Dr. Daniel Schroeder is a Research Scientist at the Ray Marshall Center for the Study of Human Resources (RMC). He is primarily responsible for evaluating the impacts of government programs in the human services area, including child support, unemployment insurance, workforce development, child care subsidy policy and market, and supplemental nutritional assistance, among others. He is currently Principal Investigator (PI) for a study evaluating the Integrated Child Support System, a program that automatically enrolls divorce and child custody cases in the child support enforcement system. He has recently completed another child support program evaluation looking at the impacts of Individual Development Accounts for non-custodial parents, as well as several studies on the impacts of Workforce Development for non-Custodial Parents.
Daniel serves as PI for the RMC portion of several studies involving collaborations with researchers from other states, including the long-running ADARE group which typically involves projects with five to seven state partners each conducting analysis for their own state to a common specification. The latest incarnation of this partnership is a 7-state study of Unemployment Insurance and SNAP as components of the safety net. He is also PI on the RMC portion, involving mostly the statistical and analytical work, of the Texas Child Care Market Rate Survey, a study with Drs. Monica Faulkner and Jim Schwab of the UT School of Social Work that is now in its tenth year. He has also recently worked with these same partners on similar topics including Texas Child Care Workforce Survey and a Higher Education Capacity Survey.

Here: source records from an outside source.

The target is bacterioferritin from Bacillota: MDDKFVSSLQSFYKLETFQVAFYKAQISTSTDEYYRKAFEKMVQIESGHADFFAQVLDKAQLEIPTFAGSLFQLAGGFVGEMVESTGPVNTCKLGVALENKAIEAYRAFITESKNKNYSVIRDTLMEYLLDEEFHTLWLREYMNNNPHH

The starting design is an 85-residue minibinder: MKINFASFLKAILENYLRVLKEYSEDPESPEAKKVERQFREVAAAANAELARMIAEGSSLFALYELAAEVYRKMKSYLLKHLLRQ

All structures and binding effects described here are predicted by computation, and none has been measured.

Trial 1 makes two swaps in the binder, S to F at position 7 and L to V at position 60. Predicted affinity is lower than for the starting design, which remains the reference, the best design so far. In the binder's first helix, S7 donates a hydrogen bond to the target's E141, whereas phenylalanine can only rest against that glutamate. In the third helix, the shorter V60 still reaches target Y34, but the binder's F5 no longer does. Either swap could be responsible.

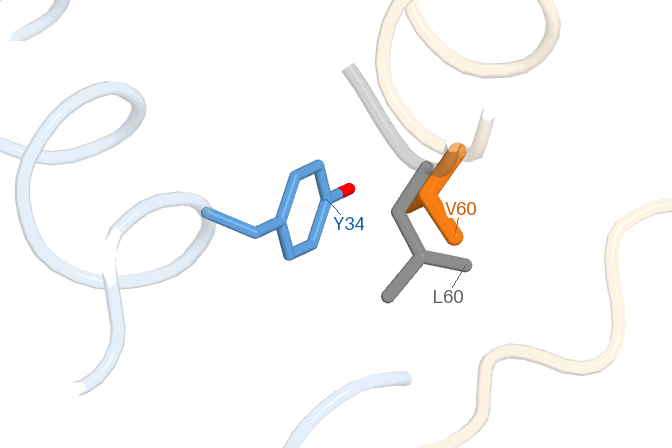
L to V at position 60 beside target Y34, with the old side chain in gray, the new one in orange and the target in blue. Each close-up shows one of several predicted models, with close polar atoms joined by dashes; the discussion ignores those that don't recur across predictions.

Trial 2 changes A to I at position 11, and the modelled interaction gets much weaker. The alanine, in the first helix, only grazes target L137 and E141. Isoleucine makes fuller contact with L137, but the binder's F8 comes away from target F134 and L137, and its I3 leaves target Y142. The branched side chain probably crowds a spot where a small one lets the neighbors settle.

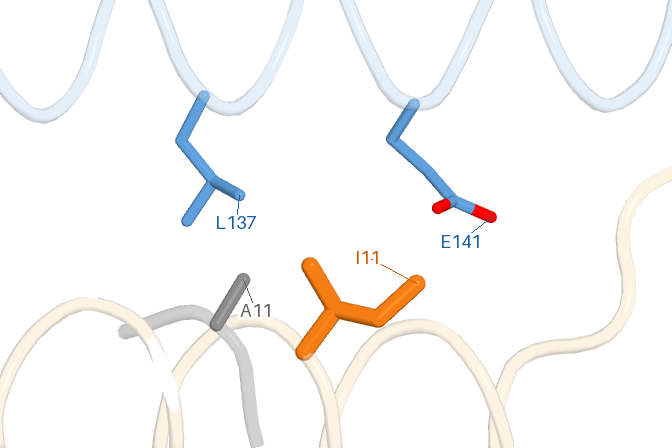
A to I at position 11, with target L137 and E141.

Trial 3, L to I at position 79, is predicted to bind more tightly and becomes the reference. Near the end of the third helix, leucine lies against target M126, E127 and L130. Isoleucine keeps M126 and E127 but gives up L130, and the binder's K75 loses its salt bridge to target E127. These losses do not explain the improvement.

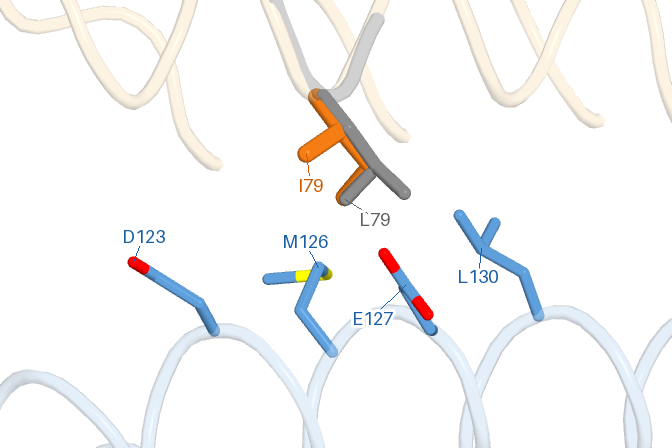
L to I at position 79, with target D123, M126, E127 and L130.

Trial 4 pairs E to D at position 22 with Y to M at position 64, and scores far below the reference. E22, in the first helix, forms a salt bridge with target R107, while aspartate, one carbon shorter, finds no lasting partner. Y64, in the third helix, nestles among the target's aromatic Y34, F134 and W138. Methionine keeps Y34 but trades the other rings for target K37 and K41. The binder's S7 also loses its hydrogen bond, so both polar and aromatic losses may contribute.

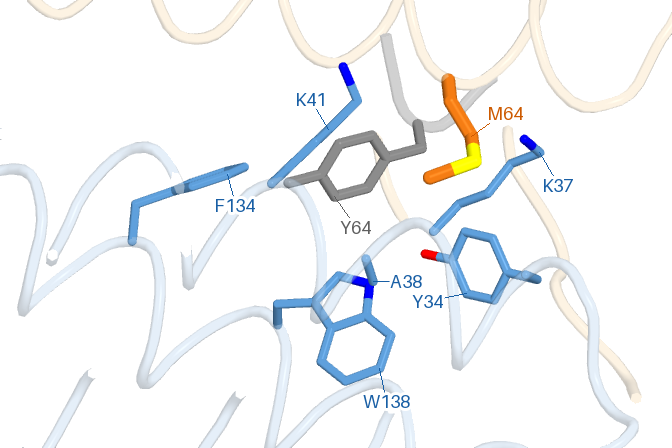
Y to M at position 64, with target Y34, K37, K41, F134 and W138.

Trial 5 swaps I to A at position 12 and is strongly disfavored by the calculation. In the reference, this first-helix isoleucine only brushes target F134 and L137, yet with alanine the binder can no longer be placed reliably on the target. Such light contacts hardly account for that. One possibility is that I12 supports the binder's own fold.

In addition to leading studies, Dr. Schroeder’s responsibilities include study design, analysis planning, and statistical interpretation for other Ray Marshall Center projects and collaborations, including a Child Care Needs Assessment, the Workforce Data Quality Initiative, and Local Investments in Workforce Development. Much of his recent work has focused on using statistical matching techniques to select quasi-experimental comparison groups in studies for which an experimental design may not be feasible. He has applied these techniques in numerous studies, including most recently estimating the impact of Non-Custodial Parent (NCP) Choices program, a highly successful program mandating workforce development services for low-income NCPs who are unable to keep up with their child support payments. He also has ongoing studies using probabilistic matching of administrative records to study Misreporting Takeup of SNAP in Surveys, after having used similar techniques in the administrative data portion of the 3-City Study of Low Income Populations.
Dr. Schroeder also has extensive experience evaluating programs for the poor, including the Achieving Change for Texans Waiver, examining the impacts of Texas’ package of welfare-reform initiatives; Unemployment Insurance as a Safety Net for former TANF Recipients, a collaboration with Dr. Chris O’Leary of the Upjohn Institute for Employment Research; a study of outcomes for TANF leavers and divertees; and several studies of the child support system, looking at the interplay between earnings of absent parents and the welfare dynamics of their former families.
Dr. Schroeder received his Ph.D. from the University of Texas at Austin, with a major in Social Psychology and a minor concentration in Statistics.